Delivering medicine directly to the affected area provides direct access to the diseased area. Nanoparticles hold promise as a delivery method but are currently only available in injectable forms. Now, researchers from MIT and Brigham and Women’s Hospital have made a breakthrough by finding a way of delivering nanoparticles orally.

Nanoparticles loaded with chemotherapy drugs or short interfering RNA, which can turn off selected genes, are currently in clinical trials to treat cancer and other diseases.

After the particles are intravenously injected into patients, they seep through the leaky blood vessels that typically surround tumors and diseased tissue, and release their payload at the tumor site.

But new research, published in Science Translational Medicine, is exploring alternatives to shots.

The researchers claim to have made breakthroughs that will smooth the way for the oral delivery of these “micro medicines.” They explain that oral administration has proved challenging in the past because it cannot travel across the intestinal epithelium into the bloodstream.

Senior author and director of the Laboratory of Nanomedicine and Biomaterials at Brigham and Women’s Hospital (BWH), Omid Farokhzad explains:

The key challenge is how to make a nanoparticle get through this barrier of cells. Whenever cells want to form a barrier, they make these attachments from cell to cell, analogous to a brick wall where the bricks are the cells and the mortar is the attachments, and nothing can penetrate that wall.”

Previous attempts to breach this barrier involved temporarily breaking them to allow drugs through. However, this approach is not without its dangers, as harmful bacteria can also get through.

The researchers revisited previous research that showed how babies absorb antibodies from their mother’s milk, boosting their own immune systems. In this case, the antibodies hook onto a cell surface receptor, known as FcRN, and this grants them access through the cell wall.

By coating nanoparticles with Fc proteins – the part of the antibody that binds to the receptor – the nanoparticles were simply piggybacked across with the FcRN.

And, as each nanoparticle – made of a biocompatible polymer called PLA-PEG – can carry a large drug payload at its core, this has wide-reaching implications.

Rohit Karnik, an MIT associate professor of mechanical engineering, explains:

It illustrates a very general concept where we can use these receptors to traffic nanoparticles that could contain pretty much anything. Any molecule that has difficulty crossing the barrier could be loaded in the nanoparticle and trafficked across.”
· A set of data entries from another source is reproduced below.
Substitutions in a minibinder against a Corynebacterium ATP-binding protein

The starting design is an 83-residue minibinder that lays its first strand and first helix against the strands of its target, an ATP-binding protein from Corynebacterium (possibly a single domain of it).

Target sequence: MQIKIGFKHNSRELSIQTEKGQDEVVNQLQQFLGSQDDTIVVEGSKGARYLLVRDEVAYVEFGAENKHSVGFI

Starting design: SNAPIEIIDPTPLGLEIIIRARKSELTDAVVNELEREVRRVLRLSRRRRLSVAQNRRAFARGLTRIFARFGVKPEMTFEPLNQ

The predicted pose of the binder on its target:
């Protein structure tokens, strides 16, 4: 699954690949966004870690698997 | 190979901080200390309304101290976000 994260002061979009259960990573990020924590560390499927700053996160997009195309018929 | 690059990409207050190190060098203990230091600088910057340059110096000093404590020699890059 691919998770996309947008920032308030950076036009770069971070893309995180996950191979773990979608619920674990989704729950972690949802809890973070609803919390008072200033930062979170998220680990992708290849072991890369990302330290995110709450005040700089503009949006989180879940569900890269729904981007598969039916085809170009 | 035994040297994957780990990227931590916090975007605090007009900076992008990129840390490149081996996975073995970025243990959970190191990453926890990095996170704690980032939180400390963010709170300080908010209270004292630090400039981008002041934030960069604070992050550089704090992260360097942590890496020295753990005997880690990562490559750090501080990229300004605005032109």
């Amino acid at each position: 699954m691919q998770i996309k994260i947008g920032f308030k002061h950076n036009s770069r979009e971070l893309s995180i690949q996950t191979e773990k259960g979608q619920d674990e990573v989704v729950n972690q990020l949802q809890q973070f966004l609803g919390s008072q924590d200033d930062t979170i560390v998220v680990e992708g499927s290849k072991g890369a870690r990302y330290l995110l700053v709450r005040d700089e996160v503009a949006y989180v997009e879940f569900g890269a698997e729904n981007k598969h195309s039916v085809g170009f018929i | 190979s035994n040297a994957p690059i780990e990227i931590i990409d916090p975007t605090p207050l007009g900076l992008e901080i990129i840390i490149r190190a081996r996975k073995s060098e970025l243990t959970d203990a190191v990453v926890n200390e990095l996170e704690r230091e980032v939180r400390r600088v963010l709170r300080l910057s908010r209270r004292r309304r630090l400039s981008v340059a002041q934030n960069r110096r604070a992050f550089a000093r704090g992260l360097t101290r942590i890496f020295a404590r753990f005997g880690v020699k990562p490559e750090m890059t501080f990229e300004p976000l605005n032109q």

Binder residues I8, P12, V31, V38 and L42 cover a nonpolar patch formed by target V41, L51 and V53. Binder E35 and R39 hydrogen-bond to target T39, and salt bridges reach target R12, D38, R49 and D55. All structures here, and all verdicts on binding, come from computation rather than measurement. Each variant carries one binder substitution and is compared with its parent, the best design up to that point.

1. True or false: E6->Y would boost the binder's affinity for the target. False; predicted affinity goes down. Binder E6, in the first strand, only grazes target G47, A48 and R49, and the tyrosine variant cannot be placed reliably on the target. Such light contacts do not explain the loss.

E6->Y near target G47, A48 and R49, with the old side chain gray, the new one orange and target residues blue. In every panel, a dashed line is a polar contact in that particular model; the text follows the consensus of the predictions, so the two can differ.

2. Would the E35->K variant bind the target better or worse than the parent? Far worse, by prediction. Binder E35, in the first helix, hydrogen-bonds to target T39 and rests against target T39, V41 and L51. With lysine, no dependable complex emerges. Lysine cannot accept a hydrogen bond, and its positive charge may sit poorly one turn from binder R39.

For the study, the researchers successfully demonstrated oral delivery of insulin in mice. They claim that the nanoparticles coated with Fc proteins entered the bloodstream “11-fold more efficiently than equivalent nanoparticles without the coating.” And the nanoparticles were able to transport enough insulin to lower the mice’s blood sugar levels.
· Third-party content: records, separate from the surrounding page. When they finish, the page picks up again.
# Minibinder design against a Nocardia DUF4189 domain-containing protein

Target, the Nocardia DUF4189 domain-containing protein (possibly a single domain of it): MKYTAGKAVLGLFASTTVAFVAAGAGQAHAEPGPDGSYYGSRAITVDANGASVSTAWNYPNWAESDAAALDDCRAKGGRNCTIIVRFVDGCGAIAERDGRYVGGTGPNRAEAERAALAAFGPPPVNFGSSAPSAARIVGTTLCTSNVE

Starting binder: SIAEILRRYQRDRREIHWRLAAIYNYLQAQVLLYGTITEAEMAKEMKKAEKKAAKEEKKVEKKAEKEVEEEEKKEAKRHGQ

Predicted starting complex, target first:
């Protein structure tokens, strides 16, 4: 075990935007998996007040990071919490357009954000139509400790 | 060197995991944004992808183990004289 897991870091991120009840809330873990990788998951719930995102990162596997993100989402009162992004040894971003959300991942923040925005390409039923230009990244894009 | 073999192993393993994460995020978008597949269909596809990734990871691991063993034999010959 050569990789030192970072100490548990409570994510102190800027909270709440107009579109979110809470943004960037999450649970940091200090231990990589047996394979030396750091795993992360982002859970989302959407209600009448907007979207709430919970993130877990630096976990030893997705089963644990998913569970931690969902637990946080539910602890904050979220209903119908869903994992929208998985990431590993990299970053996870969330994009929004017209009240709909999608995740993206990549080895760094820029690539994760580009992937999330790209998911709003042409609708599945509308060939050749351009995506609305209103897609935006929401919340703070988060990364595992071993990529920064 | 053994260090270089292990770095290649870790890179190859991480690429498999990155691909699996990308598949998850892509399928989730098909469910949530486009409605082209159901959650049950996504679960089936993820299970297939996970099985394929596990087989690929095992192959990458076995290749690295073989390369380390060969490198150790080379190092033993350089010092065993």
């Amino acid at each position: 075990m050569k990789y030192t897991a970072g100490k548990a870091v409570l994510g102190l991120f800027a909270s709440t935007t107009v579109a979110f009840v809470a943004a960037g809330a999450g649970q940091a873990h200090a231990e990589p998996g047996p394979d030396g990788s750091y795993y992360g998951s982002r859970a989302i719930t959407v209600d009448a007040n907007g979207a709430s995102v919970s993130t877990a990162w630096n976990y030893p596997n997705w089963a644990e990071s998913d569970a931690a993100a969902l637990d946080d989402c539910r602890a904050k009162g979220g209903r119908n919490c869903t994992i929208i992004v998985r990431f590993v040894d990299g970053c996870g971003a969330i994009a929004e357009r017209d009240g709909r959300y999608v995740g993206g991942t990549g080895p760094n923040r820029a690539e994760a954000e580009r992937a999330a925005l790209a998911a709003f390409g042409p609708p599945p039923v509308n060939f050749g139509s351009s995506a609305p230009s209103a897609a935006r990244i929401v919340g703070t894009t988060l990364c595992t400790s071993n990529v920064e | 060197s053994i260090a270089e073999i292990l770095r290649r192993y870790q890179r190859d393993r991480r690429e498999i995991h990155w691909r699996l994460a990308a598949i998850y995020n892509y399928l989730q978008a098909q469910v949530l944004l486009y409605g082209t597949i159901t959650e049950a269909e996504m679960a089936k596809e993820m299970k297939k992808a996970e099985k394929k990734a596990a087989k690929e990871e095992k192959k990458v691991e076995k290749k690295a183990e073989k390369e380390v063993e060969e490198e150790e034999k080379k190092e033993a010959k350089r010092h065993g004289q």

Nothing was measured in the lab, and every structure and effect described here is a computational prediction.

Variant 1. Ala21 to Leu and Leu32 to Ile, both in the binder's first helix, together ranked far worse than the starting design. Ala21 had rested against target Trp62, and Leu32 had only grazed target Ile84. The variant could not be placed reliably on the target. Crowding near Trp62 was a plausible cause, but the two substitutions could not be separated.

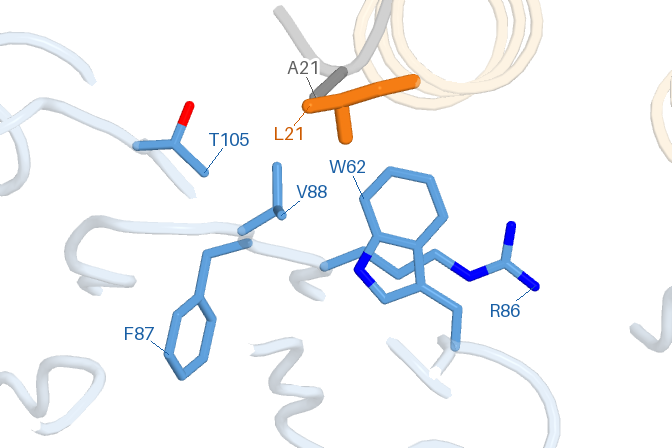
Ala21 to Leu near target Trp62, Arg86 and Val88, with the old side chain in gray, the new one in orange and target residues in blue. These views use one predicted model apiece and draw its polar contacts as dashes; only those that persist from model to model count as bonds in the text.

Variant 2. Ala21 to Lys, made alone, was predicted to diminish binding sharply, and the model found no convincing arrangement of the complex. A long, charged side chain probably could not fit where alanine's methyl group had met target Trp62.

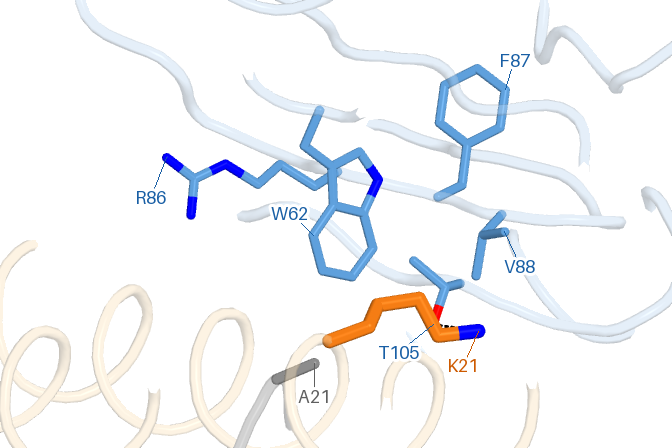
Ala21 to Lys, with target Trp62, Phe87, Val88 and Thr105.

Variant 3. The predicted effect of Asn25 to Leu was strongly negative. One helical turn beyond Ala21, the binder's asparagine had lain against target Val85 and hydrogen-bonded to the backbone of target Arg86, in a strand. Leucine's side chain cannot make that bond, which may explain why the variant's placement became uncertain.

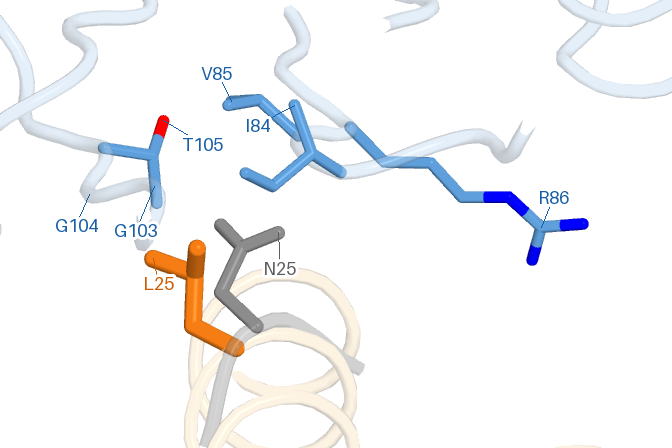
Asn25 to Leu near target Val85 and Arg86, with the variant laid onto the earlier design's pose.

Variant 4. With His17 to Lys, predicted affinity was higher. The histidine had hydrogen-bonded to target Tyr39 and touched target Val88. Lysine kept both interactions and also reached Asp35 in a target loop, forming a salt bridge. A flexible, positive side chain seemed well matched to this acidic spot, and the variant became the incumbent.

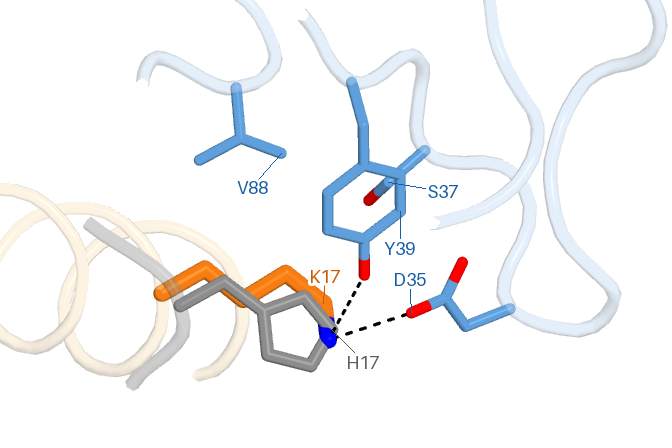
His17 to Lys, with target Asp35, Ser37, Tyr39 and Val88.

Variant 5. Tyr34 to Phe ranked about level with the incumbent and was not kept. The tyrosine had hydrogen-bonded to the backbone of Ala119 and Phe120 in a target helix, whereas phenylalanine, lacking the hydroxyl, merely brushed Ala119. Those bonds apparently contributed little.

The researchers are hopeful that by applying the same principles to designing nanoparticles, they will also be able to breach other barriers in the body, such as the blood-brain barrier, which prevents many drugs from reaching the brain.

Farokhzad says:

“If you can penetrate the mucosa in the intestine, maybe next you can penetrate the mucosa in the lungs, maybe the blood-brain barrier, maybe the placental barrier.”

This type of drug delivery could be especially useful in developing new treatments for conditions such as high cholesterol or arthritis. While patients may be reluctant to make frequent visits to a doctor’s office to receive a shot, they would be more likely to take nanoparticle pills regularly, say the researchers.

The researchers are now optimizing how the nanoparticles deliver drugs prior to testing on animals.